Outlawing guns isn't the answer either. Americans have a right to own them, and while I don't know the exact numbers, it's safe to say that the overwhelming majority of people who buy guns are not intending to use them to harm other human beings. My thoughts get convoluted from there, with restrictions on the types of weapons allowed, magazine size, ammunition stored, outlawing of weapons that fire repeatedly with a single pull of the trigger, licensing of all gun owners and registration of all guns, and additional background checks that go above and beyond criminal history to include association with known criminals, social media history, immigration status and country of origin (yes, profiling), etc. I don't think it's unreasonable to ask that gun owners give up a little bit of their privacy so that the government can make sure it isn't about to award a .30-06 rifle or a 12-gauge shotgun to someone who runs a white power blog or an ISIS-sympathetic Twitter.
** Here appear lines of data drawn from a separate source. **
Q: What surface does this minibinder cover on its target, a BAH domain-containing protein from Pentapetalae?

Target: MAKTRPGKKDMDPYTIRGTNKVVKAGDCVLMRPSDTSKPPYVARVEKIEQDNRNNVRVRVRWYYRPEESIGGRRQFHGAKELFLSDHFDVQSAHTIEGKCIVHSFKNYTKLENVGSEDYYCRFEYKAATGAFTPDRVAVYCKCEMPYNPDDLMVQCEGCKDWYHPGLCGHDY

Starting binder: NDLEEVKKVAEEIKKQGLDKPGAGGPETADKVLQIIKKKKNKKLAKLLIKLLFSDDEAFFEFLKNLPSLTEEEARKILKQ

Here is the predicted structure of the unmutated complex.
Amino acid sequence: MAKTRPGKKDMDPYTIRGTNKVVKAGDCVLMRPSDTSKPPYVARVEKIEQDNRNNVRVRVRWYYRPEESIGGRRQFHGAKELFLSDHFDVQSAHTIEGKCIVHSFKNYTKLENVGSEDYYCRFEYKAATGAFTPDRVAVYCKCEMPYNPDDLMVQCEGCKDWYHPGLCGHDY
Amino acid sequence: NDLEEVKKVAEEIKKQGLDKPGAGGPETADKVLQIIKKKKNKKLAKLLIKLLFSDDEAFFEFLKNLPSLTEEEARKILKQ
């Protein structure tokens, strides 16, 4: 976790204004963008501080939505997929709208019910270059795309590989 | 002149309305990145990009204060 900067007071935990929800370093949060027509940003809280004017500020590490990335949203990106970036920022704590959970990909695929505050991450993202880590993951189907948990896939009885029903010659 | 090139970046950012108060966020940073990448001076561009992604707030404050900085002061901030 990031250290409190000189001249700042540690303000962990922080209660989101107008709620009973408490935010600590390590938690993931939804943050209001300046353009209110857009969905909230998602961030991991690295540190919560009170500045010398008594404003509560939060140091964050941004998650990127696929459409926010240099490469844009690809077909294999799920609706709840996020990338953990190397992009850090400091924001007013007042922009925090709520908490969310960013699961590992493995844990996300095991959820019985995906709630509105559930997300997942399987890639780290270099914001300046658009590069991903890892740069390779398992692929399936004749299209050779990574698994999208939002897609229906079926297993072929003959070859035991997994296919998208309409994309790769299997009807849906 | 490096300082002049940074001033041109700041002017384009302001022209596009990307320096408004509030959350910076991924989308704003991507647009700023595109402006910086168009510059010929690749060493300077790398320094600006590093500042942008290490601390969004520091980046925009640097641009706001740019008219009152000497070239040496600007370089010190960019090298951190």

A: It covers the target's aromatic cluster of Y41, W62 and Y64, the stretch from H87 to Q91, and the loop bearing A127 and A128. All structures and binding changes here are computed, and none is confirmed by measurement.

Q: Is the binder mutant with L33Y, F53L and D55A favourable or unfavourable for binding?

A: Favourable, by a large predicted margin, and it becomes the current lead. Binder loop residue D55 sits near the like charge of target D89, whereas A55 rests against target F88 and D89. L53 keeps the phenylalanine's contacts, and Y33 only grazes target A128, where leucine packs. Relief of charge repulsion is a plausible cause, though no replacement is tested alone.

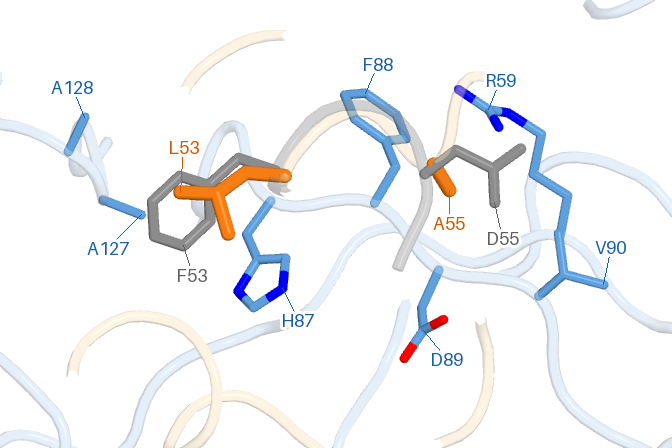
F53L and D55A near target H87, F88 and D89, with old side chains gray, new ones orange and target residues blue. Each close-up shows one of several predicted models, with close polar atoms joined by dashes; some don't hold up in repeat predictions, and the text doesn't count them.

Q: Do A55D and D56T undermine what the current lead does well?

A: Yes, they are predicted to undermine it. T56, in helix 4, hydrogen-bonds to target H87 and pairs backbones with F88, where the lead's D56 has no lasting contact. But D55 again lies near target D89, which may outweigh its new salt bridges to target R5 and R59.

The second part would be making it a felony to possess an unregistered gun, an illegal/illegally modified gun or a gun not registered to you without the owner present. I will never support warrantless searches of persons or property, nor will I ever support suspicionless stops to search a person for concealed firearms (or for any reason, actually), but open carry should be reason enough for an officer to stop you, ask to see your firearm and your license, then cross-check that gun to your name in the registry and make sure that it's yours and it's legal before sending you on your way.
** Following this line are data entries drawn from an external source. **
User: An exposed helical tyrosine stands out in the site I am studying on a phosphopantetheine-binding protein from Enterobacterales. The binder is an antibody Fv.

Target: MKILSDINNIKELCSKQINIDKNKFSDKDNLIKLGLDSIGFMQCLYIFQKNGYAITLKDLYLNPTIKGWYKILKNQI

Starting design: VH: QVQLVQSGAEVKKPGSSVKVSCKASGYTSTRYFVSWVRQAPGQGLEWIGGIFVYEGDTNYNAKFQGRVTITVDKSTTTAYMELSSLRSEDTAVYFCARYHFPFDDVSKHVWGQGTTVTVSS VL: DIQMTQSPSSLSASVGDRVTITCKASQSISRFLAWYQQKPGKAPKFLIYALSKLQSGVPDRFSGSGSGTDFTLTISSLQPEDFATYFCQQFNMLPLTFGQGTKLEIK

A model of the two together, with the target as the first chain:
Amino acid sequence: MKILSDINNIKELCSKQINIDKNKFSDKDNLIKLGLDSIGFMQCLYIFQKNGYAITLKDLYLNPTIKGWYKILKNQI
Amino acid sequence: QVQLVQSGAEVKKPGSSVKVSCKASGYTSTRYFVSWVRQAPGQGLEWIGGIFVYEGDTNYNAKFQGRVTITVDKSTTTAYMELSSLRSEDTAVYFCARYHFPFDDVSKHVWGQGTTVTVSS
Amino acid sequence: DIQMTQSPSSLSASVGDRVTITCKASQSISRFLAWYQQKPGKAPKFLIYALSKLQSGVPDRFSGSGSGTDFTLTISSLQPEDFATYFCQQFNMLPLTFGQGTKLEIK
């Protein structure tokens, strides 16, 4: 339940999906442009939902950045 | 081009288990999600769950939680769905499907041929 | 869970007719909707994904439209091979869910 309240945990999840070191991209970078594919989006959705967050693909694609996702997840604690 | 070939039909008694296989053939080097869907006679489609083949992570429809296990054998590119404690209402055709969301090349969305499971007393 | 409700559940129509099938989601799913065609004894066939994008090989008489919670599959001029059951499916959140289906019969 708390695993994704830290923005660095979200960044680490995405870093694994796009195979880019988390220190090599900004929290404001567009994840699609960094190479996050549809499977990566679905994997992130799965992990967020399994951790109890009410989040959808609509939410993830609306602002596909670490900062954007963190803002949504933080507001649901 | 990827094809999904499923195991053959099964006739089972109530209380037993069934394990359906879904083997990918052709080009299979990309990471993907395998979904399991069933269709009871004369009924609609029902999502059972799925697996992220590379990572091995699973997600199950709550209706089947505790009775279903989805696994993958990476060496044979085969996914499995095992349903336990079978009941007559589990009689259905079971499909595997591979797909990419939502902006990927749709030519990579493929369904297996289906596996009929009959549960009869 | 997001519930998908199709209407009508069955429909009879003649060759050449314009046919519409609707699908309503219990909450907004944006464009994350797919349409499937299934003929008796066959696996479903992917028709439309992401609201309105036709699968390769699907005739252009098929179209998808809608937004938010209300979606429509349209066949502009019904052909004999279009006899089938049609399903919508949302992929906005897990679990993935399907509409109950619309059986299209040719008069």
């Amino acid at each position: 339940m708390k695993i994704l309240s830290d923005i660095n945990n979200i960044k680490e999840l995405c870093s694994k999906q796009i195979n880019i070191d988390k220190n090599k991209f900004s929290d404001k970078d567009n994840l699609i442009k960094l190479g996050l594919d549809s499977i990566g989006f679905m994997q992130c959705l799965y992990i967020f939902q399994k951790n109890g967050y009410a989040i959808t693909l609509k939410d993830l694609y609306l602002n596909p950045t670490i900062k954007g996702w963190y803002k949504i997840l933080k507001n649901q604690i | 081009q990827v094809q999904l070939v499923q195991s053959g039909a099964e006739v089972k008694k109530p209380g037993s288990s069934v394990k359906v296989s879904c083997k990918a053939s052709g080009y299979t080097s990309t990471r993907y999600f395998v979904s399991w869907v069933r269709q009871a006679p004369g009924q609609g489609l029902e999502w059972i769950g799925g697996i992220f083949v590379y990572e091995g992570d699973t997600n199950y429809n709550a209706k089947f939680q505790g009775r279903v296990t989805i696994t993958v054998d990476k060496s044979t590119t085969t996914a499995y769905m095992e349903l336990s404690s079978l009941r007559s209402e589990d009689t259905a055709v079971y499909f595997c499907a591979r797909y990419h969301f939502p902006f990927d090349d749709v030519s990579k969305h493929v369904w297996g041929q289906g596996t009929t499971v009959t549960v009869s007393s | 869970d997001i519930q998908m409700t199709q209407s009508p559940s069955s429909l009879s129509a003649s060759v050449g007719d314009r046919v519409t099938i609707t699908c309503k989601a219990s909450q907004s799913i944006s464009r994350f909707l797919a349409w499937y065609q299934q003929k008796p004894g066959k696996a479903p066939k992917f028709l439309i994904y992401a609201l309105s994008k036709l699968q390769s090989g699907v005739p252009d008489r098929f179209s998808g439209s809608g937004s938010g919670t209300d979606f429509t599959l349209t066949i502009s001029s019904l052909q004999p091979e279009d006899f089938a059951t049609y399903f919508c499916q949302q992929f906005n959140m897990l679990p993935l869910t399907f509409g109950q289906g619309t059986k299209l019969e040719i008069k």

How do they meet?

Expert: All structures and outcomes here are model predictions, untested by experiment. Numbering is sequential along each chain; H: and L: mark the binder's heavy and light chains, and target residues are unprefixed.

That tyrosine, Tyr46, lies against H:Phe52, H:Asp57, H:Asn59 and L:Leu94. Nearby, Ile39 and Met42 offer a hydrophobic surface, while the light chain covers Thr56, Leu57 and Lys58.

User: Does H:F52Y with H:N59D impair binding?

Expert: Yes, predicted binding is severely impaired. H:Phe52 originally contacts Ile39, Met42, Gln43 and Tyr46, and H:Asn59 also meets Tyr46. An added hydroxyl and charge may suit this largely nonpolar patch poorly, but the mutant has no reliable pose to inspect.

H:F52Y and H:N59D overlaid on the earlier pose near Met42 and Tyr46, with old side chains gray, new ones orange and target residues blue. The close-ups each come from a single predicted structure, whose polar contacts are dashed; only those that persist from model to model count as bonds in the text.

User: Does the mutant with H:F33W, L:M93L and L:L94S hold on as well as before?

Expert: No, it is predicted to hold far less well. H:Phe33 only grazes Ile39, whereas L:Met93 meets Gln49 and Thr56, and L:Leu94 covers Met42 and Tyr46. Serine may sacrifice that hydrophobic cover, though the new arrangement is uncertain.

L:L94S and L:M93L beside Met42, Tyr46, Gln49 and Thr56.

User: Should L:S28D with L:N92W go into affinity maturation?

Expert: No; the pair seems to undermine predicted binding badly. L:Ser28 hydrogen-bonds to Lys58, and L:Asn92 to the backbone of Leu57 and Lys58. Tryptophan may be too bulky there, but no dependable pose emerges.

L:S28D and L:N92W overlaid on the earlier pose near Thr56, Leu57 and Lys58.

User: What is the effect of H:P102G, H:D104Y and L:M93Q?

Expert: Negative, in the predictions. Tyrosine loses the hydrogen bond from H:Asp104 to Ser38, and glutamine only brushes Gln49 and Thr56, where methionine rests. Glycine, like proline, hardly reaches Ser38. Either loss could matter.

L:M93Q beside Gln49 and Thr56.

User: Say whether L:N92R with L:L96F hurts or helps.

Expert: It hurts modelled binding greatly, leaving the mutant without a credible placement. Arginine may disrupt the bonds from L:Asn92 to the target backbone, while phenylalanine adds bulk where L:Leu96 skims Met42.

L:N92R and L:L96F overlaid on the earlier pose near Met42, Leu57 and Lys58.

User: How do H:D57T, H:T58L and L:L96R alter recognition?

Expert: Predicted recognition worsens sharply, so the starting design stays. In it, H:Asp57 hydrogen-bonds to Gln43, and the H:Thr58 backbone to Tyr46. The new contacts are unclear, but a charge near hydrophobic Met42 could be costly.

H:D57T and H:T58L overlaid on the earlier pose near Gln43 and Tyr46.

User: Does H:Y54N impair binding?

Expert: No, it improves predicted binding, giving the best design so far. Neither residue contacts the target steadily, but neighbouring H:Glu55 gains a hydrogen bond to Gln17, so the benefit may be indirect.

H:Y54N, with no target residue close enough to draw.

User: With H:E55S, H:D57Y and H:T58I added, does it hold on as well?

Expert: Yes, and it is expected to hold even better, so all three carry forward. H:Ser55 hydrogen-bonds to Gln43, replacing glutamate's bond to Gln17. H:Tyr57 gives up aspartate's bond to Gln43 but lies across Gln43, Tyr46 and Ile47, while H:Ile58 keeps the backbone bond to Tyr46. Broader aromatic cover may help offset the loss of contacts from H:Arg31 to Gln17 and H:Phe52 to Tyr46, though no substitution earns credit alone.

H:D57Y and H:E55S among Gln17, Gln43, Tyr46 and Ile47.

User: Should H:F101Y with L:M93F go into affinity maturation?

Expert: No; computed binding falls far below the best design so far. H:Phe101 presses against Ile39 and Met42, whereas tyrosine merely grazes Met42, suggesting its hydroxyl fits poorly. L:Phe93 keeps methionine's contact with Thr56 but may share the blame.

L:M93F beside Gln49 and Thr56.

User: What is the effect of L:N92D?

I will never support seizure of weapons without cause. What is cause? Evidence that the person possessing the gun is a clear and present danger to those around them would be one. An illegal weapon or a weapon modified to be made illegal is another. Possessing someone else's gun or an unregistered weapon would be a third. There aren't a ton of circumstance that would fall into this category, and that's by design. It goes without saying that any legislation like this that goes into effect would absolutely have to be accompanied by legislation guaranteeing that a gun registry will be used solely to track, not to confiscate. That might even require a Constitutional amendment to guarantee. Under no circumstances should legislation designed to make it harder for the bad guys to get or keep guns be allowed to open a back door for the Nancy Pelosis (Pelosii?) of the world to confiscate the firearms of law-abiding citizens.
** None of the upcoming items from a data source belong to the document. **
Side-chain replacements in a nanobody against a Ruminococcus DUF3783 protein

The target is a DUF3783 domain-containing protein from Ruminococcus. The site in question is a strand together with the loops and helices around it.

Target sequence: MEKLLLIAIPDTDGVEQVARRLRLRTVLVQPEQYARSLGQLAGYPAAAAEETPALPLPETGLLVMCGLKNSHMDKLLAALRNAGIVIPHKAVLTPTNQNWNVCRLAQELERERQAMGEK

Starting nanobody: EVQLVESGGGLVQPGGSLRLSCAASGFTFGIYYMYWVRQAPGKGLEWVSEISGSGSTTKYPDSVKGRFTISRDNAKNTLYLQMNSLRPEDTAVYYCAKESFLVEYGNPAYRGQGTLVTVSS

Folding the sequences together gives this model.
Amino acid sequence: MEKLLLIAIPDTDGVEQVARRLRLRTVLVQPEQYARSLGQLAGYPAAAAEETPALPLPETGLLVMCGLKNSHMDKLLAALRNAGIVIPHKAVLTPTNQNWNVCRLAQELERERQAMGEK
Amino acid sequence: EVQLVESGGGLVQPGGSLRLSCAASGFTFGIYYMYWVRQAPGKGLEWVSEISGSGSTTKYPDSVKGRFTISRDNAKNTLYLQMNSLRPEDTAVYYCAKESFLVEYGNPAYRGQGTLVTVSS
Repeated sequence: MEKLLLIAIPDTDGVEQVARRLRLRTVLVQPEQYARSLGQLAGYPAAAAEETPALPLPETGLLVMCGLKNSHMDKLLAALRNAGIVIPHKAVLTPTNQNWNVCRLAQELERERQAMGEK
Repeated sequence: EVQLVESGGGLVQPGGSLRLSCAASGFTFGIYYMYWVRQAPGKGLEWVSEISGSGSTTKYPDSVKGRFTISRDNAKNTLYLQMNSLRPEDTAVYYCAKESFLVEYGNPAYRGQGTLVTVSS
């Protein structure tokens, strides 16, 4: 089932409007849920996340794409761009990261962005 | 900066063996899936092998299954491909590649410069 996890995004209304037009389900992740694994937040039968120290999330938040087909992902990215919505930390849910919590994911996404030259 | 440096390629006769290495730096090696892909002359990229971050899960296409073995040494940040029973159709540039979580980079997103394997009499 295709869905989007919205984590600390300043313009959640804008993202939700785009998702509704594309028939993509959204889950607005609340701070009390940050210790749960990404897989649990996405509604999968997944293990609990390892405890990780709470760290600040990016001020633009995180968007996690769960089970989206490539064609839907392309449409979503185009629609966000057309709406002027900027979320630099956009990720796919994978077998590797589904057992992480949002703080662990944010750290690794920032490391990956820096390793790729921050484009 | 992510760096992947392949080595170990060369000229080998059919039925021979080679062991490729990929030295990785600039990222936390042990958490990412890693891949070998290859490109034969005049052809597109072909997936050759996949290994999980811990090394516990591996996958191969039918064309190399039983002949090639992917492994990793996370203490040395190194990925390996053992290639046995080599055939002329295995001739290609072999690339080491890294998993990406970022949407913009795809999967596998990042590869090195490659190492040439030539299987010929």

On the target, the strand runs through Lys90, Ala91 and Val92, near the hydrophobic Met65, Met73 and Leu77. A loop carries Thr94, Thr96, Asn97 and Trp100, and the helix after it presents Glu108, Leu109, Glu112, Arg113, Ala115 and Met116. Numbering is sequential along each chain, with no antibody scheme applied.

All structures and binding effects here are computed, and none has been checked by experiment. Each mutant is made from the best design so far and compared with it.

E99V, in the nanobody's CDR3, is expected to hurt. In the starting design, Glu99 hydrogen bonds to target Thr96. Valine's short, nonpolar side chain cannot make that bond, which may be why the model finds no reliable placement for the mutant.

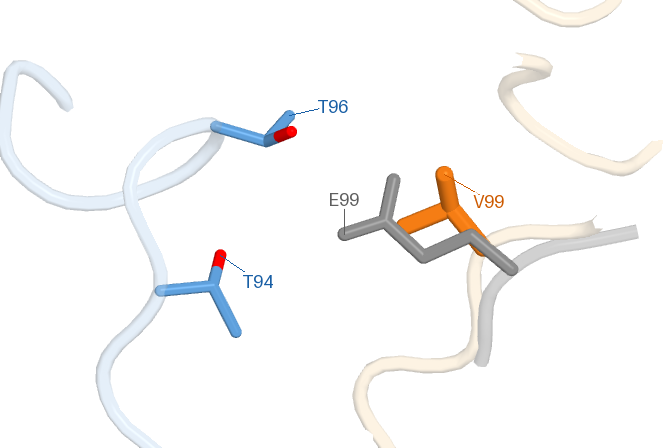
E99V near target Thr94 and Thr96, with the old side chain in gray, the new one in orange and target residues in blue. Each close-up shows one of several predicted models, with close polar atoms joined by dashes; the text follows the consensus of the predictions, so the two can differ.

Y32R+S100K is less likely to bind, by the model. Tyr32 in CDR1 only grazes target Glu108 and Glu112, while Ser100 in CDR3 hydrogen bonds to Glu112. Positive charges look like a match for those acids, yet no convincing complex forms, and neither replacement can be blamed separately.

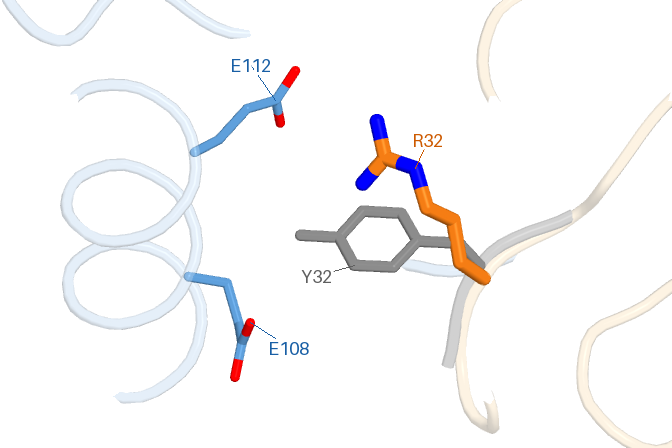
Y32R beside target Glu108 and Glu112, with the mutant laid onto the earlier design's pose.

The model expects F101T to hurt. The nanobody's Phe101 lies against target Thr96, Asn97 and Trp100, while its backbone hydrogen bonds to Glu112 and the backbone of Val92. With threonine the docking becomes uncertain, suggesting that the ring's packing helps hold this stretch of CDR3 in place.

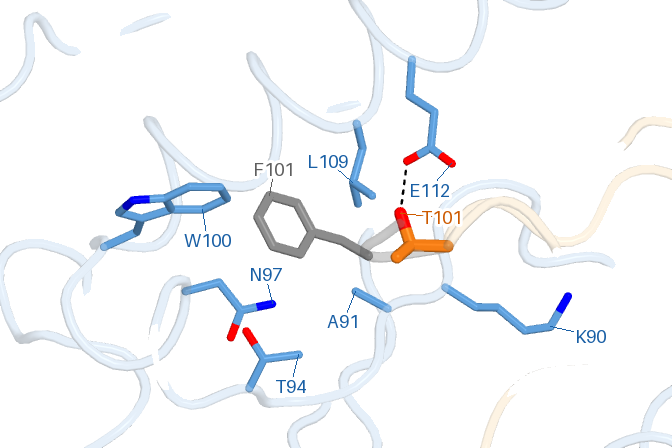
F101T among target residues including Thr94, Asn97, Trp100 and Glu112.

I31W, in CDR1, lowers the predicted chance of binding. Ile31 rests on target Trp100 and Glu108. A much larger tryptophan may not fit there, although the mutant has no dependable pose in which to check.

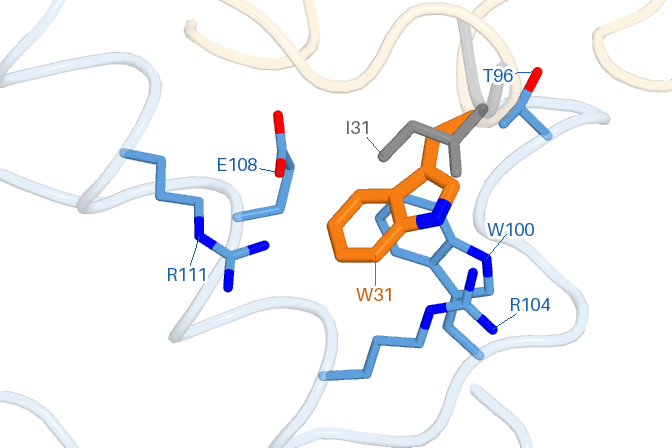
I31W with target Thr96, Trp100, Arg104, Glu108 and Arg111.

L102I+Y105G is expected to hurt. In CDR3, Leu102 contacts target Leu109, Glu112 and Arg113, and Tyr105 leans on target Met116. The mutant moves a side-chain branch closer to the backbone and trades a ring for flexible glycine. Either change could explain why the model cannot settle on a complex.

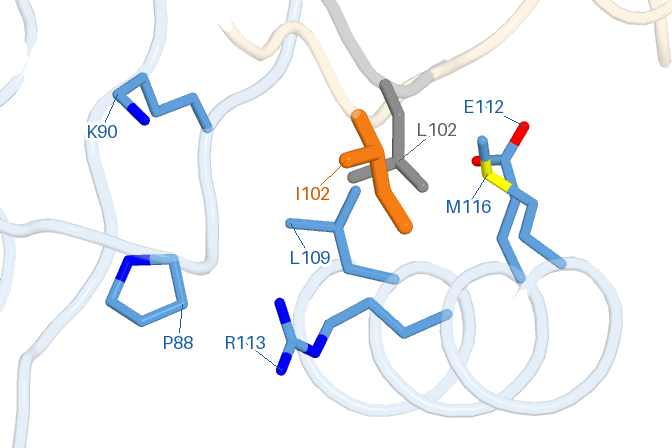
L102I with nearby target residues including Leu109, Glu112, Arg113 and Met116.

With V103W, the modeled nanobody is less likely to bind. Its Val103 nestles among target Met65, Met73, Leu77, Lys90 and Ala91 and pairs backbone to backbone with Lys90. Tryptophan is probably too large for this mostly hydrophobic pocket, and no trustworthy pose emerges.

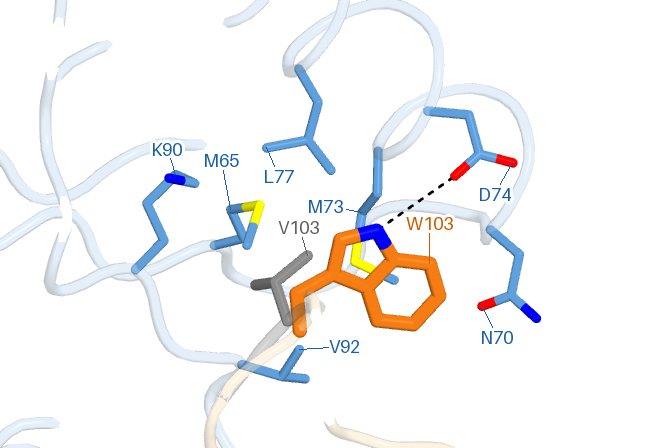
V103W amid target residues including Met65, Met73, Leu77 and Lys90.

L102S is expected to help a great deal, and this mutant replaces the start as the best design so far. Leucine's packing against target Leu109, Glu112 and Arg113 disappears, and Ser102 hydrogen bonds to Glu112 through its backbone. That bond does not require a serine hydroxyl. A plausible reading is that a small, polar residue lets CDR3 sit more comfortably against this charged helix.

Like I said, I know I'll drive some here crazy and up a wall with that answer, but it really is the best I've got. Good news I'm not a lawmaker then, huh? "Do nothing because the system wouldn't have prevented this anyway," loses its sincerity after a while. If the system wouldn't have prevented the murder of five members of the US Military, or nine churchgoers, or twenty-something kids or twelve people in a movie theater, do we continue to sit around with our thumbs up our butts insisting that additional legislation isn't the answer because the legislation we have isn't working anyway? Or is it time to make it easier to catch the bad guys and lock them away, thus preventing them from making the attacks in the first place?